Down a Group:Valency remains the same.
Atomic Size (Atomic Radius):The distance from the center of the nucleus to the outermost shell of an isolated atom.
Across a Period (left to right):Atomic size generally decreases. This is because the nuclear charge increases, pulling the electrons closer to the nucleus.
Down a Group (top to bottom):Atomic size generally increases. This is due to the addition of new electron shells, increasing the distance between the nucleus and the outermost electrons.
Metallic Character:
The tendency of an atom to lose electrons.
Across a Period:Metallic character decreases (elements become more non-metallic). This is because the effective nuclear charge increases, making it harder for atoms to lose electrons.
Down a Group:Metallic character increases.
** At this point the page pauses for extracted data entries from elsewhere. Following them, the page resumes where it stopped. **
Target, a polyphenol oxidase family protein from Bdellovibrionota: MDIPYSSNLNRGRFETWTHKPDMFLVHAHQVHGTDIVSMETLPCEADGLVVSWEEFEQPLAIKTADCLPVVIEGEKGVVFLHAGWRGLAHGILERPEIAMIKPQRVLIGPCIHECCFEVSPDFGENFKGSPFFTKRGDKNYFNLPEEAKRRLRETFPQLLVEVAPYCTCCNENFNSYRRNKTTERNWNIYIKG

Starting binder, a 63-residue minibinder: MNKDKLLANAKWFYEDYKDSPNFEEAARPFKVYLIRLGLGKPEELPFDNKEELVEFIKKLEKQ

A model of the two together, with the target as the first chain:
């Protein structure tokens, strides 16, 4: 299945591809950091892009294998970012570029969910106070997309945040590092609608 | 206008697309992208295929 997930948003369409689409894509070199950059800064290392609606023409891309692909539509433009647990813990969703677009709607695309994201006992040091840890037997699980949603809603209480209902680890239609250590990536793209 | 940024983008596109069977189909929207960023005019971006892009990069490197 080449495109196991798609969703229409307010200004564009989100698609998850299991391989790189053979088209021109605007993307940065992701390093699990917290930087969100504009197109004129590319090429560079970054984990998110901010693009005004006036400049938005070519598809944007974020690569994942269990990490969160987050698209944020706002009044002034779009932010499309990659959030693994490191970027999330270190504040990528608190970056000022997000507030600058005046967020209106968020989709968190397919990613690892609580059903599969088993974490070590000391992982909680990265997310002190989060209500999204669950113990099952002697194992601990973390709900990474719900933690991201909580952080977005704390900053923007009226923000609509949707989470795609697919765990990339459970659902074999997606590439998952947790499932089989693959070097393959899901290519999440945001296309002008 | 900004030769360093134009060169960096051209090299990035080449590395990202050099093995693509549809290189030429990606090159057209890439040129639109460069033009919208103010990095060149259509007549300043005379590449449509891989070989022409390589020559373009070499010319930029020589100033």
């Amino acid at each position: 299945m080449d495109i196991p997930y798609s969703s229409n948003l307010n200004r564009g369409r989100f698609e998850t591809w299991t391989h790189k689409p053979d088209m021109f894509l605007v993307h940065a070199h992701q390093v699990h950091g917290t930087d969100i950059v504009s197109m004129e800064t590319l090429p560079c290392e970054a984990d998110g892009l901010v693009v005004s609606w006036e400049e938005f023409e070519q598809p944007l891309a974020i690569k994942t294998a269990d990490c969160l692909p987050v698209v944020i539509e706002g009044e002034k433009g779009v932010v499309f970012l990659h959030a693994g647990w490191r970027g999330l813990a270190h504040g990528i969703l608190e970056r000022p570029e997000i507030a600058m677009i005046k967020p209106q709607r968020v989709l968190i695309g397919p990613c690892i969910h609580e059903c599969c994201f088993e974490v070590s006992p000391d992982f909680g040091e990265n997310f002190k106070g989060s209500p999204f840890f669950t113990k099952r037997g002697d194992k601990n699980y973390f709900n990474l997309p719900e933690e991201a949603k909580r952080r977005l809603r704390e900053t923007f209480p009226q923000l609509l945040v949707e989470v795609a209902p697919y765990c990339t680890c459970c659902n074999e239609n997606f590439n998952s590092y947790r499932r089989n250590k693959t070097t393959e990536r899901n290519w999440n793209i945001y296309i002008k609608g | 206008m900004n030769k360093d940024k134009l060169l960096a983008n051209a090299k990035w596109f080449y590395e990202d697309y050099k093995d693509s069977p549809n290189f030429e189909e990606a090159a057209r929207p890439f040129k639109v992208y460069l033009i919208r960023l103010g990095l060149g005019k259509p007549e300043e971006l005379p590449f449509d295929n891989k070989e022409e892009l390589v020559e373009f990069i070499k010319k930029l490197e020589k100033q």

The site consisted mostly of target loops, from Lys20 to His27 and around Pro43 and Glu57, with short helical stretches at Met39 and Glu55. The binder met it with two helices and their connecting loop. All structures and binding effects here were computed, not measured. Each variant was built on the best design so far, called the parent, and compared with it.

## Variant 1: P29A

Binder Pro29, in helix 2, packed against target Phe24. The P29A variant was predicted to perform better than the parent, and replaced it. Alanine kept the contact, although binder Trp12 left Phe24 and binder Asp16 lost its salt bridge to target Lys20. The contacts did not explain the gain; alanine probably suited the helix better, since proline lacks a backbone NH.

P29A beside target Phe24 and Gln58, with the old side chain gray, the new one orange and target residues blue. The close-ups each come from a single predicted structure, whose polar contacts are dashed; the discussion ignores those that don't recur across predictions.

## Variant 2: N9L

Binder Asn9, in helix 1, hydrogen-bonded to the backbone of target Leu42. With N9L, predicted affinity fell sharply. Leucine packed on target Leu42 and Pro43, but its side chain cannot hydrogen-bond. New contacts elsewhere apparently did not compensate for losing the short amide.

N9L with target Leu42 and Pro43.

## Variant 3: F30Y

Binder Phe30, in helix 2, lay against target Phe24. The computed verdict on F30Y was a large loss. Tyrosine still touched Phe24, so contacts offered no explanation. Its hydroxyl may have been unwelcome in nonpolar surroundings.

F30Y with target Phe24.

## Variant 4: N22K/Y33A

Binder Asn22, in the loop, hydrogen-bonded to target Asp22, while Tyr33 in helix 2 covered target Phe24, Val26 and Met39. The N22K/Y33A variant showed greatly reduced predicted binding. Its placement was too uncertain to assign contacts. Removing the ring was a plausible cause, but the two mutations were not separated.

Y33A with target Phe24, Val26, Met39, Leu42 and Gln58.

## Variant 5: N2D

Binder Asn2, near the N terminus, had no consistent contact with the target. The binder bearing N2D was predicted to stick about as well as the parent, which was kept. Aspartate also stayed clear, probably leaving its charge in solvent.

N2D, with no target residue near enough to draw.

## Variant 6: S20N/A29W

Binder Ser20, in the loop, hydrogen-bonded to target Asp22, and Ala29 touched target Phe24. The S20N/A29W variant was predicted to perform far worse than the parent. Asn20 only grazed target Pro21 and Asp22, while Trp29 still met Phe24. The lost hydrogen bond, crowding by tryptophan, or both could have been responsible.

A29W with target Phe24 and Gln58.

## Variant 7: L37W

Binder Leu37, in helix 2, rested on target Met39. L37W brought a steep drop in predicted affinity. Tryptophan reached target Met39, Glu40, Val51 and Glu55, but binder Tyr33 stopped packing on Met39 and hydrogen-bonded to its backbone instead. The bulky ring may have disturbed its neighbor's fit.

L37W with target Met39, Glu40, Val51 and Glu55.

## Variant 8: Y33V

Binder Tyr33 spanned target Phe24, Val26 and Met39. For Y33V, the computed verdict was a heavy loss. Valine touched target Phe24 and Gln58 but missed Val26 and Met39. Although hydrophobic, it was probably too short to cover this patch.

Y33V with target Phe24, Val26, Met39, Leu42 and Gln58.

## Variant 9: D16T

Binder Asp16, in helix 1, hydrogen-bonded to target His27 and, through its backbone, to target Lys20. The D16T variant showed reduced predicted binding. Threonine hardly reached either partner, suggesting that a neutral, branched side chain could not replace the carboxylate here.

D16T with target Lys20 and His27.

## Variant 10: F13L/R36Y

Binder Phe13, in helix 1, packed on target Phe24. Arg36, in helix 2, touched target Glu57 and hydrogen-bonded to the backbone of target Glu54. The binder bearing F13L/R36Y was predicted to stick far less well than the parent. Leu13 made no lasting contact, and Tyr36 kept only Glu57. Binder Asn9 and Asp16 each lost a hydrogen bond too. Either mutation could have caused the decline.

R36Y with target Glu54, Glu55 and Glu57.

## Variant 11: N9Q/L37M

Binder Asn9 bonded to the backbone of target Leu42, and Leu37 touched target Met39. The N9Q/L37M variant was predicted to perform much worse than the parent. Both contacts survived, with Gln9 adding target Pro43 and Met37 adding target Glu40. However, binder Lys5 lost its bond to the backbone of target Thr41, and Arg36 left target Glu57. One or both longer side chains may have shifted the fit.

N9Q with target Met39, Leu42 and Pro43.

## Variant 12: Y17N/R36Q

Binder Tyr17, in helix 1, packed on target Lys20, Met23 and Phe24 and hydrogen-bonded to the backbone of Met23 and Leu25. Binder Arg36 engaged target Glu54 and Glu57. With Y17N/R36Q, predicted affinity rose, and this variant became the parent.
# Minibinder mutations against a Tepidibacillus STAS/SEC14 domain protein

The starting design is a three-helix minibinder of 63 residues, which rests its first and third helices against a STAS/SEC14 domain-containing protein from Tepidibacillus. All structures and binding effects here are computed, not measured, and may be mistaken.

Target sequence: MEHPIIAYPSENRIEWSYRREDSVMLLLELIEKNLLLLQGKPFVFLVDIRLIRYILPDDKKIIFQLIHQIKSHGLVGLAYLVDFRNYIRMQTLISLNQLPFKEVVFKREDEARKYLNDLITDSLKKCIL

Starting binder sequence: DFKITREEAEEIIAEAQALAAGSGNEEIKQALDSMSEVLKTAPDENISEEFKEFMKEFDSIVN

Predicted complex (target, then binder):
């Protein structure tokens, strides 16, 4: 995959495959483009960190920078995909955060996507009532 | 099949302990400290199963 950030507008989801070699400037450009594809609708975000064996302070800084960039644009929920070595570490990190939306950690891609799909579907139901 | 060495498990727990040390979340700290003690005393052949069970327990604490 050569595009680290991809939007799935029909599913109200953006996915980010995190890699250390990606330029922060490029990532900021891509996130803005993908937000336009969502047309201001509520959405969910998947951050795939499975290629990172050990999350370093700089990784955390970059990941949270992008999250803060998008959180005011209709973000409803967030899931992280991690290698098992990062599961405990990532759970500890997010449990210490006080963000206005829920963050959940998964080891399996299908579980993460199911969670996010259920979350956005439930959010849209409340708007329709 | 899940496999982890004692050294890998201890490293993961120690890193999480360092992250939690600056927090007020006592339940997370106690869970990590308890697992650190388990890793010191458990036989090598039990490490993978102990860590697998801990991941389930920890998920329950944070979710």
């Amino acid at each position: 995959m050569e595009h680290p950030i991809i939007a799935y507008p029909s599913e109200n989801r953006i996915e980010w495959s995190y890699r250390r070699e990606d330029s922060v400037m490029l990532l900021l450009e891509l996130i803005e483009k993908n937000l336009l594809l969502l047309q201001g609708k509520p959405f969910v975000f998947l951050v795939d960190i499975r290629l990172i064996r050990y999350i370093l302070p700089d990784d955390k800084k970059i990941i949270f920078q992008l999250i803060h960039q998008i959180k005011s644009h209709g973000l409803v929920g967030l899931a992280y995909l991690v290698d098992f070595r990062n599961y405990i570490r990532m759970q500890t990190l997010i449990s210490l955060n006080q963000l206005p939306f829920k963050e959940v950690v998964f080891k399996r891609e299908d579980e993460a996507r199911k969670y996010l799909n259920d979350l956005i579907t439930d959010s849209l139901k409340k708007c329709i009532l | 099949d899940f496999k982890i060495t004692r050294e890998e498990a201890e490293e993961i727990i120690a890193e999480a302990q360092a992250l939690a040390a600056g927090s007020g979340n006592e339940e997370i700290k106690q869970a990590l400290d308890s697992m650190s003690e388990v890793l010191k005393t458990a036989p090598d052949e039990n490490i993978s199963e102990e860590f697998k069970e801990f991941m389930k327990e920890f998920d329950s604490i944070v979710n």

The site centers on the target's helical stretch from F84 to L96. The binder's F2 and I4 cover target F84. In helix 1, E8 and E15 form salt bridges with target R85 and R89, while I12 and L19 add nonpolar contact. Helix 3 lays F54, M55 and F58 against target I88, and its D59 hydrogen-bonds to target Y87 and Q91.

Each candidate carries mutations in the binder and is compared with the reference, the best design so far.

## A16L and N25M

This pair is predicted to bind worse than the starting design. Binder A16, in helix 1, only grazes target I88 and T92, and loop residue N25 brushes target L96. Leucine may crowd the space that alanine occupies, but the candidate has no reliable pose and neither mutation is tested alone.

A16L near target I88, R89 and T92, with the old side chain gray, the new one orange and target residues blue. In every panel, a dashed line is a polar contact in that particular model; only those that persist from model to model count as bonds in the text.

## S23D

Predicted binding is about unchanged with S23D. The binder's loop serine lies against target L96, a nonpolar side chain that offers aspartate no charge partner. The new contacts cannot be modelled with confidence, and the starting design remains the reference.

This is due to the increase in atomic size and the decreasing effective nuclear charge, making it easier for atoms to lose electrons.
Non-Metallic Character:
The tendency of an atom to gain electrons.
Across a Period:Non-metallic character increases.
Down a Group:Non-metallic character decreases.
Electronegativity:
The tendency of an atom to attract electrons towards itself in a chemical bond.
Across a Period:Increases.
Down a Group:Decreases.
Nature of Oxides:Metallic oxides are generally basic (e.g., Na2O, MgO).
Non-metallic oxides are generally acidic (e.g., CO2, SO2).
Amphoteric oxides show both acidic and basic properties (e.g., Al2O3, ZnO).